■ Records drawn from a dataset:
<<<<

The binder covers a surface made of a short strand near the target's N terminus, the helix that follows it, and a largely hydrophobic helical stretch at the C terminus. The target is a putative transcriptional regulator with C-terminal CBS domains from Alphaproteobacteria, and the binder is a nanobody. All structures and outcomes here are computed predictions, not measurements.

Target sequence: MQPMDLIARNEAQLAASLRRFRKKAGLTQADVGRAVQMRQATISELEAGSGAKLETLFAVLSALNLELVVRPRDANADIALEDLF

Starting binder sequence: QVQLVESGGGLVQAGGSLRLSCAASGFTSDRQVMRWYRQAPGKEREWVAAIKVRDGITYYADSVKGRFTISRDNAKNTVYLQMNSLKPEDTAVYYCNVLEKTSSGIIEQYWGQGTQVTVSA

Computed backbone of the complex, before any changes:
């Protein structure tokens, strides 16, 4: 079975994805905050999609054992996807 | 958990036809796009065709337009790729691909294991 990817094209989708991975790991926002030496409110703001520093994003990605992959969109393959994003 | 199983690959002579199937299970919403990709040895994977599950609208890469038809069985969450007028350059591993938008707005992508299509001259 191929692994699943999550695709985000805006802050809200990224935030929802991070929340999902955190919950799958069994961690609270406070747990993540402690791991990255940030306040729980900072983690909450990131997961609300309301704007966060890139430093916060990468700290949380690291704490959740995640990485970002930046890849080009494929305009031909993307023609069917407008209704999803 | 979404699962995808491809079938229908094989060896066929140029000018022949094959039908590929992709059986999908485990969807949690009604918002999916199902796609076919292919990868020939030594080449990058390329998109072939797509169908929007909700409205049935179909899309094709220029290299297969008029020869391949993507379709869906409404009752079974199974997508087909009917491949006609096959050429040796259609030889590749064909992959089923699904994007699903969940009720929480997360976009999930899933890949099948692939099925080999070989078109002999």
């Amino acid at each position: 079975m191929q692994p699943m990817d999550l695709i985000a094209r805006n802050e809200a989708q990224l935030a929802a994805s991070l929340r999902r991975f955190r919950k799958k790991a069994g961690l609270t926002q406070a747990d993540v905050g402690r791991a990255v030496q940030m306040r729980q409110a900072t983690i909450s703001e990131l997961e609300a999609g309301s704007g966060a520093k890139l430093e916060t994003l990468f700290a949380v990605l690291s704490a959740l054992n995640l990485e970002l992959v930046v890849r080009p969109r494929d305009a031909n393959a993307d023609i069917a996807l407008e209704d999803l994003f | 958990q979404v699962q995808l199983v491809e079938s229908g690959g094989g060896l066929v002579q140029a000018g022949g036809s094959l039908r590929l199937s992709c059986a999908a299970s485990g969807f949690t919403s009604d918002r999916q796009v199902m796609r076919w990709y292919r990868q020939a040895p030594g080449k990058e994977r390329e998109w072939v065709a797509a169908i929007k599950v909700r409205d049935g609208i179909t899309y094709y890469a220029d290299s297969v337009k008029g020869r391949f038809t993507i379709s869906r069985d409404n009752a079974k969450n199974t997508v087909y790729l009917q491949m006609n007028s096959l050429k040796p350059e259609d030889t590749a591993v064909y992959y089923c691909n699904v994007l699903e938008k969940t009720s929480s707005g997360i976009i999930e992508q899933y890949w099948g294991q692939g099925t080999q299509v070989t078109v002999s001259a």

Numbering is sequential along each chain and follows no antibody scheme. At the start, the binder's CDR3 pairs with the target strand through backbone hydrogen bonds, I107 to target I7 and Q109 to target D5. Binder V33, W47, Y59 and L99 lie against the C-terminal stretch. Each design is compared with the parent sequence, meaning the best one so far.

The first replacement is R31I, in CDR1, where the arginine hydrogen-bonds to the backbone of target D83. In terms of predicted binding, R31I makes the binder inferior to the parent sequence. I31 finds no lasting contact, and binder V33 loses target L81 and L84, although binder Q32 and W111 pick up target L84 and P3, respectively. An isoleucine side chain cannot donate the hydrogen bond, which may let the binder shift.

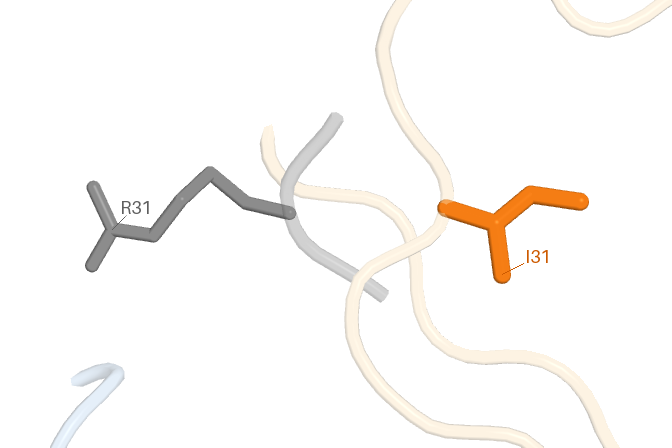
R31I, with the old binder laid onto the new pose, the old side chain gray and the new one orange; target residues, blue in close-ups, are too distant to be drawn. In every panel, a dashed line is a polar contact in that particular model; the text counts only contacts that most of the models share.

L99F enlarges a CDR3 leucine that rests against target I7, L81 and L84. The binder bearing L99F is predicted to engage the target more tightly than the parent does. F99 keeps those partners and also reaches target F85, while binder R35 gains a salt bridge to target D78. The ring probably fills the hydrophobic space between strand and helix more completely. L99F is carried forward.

>>>>

Determine how many lines in the entries hold the string "hydrogen". Write only the number.

2